Tijdelijk en eeuwig zijn tegenpolen
door de objectivering van het Subject. Voor den beginne was er slechts de
eenheid van oergeest en oerstof: die twee moeten eeuwig geweest zijn, omdat uit niet-stof
geen stof kan ontstaan, en ze moeten een eenheid gevormd hebben, omdat wij anders twee
eerste oorzaken zouden moeten aannemen. Alle dingen zijn verschijningsvormen
van die 'intelligente oerstof': geest en stof zijn daarvan geen samenstellende delen en
men kan de intelligentie oerstof niet splitsen in geest en stof, zoals men water zou
kunnen splitsen in waterstof en zuurstof. Zou men water spitsen in de
samenstellende elementen, dan verdwijnt het water als zodanig; zou men de intelligente
oerstof kunnen splitsen in geest en stof, dan verdween God. De onder-scheiding in geest en stof is product van het abstracte denken, zoals ook het onderscheiden van drie personen in de godheid.

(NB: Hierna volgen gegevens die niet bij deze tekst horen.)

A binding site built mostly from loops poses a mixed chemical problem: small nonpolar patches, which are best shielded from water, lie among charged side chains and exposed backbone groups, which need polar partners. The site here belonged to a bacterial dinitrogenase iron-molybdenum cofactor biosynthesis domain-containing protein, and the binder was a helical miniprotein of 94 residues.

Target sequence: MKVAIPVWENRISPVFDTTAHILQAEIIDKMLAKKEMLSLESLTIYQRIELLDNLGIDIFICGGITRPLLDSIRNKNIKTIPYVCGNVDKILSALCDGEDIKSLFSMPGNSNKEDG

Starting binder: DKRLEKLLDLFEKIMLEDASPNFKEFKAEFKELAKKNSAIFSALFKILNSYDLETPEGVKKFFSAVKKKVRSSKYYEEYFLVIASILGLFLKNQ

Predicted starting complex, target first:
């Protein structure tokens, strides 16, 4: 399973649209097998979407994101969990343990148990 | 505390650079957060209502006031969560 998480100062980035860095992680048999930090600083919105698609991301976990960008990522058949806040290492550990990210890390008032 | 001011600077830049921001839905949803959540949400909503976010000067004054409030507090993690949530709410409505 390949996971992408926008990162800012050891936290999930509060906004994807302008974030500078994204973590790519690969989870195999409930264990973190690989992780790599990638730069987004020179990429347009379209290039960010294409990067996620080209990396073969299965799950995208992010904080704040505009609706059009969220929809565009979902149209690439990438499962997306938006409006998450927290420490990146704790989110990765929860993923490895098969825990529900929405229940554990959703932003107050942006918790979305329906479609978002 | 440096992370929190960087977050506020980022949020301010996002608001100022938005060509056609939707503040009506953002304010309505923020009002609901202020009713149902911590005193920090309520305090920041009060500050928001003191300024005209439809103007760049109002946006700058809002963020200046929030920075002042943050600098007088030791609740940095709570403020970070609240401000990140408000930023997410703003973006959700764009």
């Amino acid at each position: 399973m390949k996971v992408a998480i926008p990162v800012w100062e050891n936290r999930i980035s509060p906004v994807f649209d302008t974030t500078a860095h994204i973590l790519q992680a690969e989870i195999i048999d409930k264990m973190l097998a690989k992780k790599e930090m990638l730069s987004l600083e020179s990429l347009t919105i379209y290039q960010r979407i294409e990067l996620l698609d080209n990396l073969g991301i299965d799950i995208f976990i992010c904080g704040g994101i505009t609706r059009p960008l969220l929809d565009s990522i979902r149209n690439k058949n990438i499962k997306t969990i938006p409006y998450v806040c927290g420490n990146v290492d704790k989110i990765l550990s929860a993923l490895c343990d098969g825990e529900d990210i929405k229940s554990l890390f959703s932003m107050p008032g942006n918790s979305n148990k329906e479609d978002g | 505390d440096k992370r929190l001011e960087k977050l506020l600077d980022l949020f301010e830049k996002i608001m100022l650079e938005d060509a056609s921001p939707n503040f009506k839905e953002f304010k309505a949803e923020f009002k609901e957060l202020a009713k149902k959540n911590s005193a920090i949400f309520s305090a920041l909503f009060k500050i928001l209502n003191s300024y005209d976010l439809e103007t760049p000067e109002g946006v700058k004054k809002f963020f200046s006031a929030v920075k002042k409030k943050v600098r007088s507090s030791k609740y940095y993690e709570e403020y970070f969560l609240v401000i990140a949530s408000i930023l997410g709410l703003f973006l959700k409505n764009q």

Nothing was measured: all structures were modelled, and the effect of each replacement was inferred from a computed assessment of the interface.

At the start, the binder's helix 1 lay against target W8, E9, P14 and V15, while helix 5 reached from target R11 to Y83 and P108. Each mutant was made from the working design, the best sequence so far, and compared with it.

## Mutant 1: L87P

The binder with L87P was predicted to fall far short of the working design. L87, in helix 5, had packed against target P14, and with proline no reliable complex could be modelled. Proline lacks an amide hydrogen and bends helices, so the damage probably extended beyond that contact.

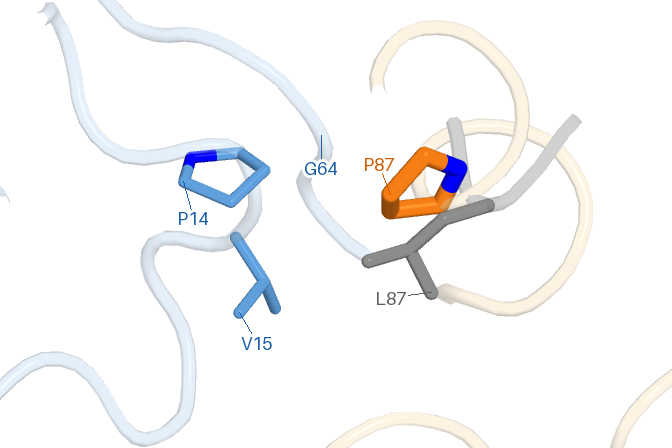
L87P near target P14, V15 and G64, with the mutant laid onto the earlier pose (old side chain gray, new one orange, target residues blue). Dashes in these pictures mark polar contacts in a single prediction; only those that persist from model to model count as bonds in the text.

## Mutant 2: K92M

Alle onderscheidingen door ons
analytische denken in de godheid gemaakt, dienen slechts om de eenheid te accentueren en
geen enkel aards gebeuren kan geheel aan een der drie personen worden toegeschreven. Onderscheidingen zijn steeds
relatief: anders zouden het scheidingen zijn. De relativiteit hunner gelding houdt
in, dat het abstracte denken ze doorziet in het verband hunner eenheid en de Idee, zodat
ze in hoogste instantie weer kunnen worden weggedacht. De oerstof (los-gedacht van de
oergeest) noemt men de moeder van al het geschapene; ze is het prototype van alle
later verzonnen maagdmoeders. De Chinezen noemen heer Yin, de
Egyptenaren Neith of Isis, de Indiërs Prakriti. Uit de Moedermaagd werd een zoon (de
Kosmos) geboren, nadat ze zwanger was gemaakt door de oergeest, nadat de geest (Vader)
over de wateren (Moeder) gegaan was, nadat de intelligente energie zich bevrucht had met
zijn denbeeld, de Idee. Deze bevruchting deed de wateren had
met zijn denkbeeld, de Idee. Deze bevruchting deed de wateren
overgaan van CHAOS in POTENTIEEL-ZIJN, waarna de wil om de Idee te
realiseren ze weer deed overgaan in ACTUEEL-WORDEN. De wateren kwamen in beweging: God was LEVEND geworden!